- [Your goal]:
The answer must be every line from the entries below that includes "What".

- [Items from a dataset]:
· · ·

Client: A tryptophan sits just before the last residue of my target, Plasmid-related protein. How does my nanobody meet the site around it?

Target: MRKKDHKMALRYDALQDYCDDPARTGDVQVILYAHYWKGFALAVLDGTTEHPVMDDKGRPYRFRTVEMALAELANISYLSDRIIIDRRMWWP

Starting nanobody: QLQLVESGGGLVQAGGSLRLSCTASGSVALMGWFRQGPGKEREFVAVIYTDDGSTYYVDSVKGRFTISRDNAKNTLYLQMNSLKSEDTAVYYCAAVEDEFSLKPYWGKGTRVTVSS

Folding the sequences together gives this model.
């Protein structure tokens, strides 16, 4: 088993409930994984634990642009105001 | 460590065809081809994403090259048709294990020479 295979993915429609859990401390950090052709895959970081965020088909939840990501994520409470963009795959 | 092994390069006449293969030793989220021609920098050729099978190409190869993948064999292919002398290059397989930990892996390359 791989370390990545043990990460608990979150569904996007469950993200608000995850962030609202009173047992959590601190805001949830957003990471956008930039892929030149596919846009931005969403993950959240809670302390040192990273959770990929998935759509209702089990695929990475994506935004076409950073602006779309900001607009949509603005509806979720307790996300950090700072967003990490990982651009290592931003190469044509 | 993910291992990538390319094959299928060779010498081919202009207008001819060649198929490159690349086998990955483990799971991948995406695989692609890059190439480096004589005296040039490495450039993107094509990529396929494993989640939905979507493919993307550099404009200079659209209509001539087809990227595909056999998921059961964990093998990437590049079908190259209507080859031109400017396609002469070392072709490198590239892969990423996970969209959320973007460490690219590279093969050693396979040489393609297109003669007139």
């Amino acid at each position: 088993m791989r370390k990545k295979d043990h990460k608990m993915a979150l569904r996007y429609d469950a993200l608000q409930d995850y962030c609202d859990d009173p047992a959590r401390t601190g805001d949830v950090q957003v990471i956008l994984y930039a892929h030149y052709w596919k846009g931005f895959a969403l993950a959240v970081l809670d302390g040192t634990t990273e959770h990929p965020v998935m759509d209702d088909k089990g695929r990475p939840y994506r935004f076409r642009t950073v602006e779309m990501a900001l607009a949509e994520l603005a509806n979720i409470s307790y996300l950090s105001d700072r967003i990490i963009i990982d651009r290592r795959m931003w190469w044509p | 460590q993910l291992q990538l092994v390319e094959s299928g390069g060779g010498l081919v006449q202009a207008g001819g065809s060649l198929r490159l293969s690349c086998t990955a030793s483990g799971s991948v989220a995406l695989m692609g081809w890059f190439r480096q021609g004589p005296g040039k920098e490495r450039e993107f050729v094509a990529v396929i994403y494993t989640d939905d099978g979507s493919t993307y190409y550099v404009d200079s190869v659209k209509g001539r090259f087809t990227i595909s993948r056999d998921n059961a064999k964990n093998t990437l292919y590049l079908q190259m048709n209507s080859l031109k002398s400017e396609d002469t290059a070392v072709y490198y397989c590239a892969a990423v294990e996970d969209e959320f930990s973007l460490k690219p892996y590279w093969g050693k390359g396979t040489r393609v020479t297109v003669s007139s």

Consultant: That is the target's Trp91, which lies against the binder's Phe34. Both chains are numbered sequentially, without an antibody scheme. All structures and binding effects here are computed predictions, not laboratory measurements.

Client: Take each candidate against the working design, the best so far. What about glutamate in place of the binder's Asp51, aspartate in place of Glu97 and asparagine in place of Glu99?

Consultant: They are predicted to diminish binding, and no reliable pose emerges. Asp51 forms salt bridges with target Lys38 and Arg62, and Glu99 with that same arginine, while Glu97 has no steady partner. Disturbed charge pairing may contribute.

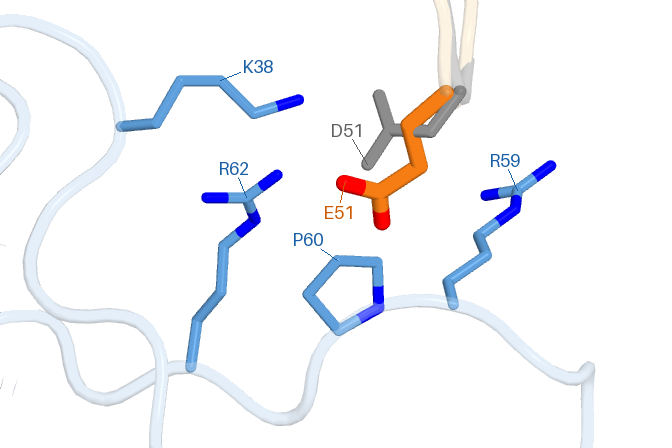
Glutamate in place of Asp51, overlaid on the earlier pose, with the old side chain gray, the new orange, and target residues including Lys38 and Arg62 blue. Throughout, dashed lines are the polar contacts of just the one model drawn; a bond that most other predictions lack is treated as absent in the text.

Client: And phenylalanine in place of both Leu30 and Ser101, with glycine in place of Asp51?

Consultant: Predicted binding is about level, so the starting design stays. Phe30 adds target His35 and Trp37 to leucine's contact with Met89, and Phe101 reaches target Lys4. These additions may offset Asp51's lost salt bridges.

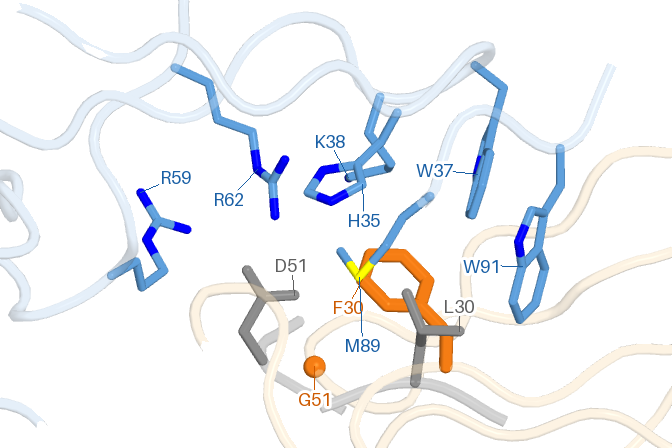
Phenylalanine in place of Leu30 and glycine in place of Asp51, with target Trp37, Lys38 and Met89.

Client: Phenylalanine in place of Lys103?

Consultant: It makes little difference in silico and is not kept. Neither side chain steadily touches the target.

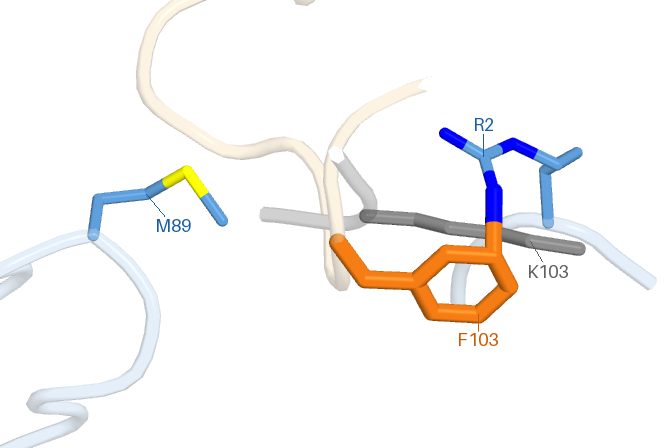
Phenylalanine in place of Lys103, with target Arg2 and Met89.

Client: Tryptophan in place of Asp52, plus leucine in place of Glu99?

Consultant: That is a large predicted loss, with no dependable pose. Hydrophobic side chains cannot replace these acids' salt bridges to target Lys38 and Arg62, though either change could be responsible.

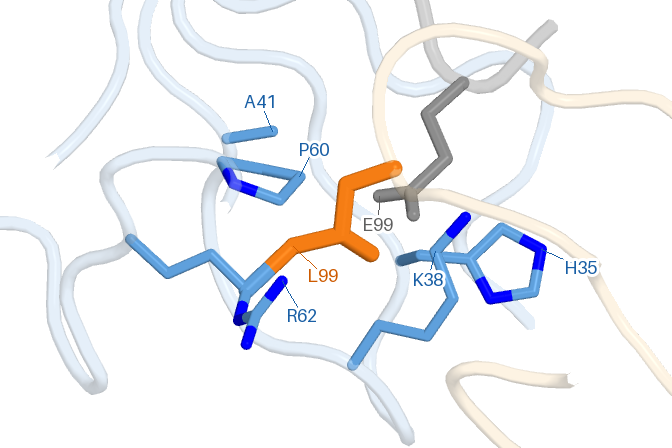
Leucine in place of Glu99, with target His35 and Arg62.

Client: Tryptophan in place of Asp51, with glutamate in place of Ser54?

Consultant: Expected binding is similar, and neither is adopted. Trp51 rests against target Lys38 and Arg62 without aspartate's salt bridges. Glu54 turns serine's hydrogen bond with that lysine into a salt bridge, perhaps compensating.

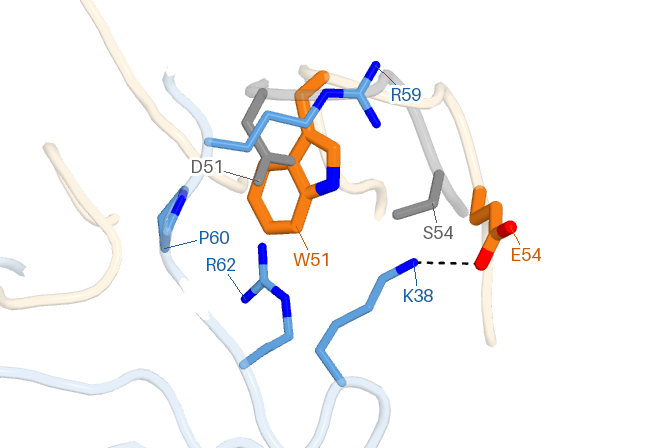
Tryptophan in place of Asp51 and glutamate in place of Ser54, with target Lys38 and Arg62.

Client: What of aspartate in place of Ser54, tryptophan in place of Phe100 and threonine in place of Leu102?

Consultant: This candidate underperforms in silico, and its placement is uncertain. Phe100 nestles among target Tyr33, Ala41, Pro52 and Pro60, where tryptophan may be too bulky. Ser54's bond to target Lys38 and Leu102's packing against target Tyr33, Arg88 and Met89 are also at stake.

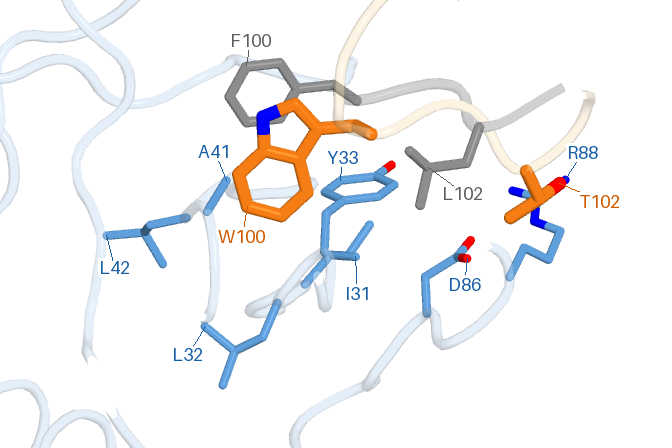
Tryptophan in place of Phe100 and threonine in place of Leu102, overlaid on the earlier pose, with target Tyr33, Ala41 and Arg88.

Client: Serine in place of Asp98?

· · ·

- [Written answer]:
Client: Take each candidate against the working design, the best so far. What about glutamate in place of the binder's Asp51, aspartate in place of Glu97 and asparagine in place of Glu99?
Client: What of aspartate in place of Ser54, tryptophan in place of Phe100 and threonine in place of Leu102?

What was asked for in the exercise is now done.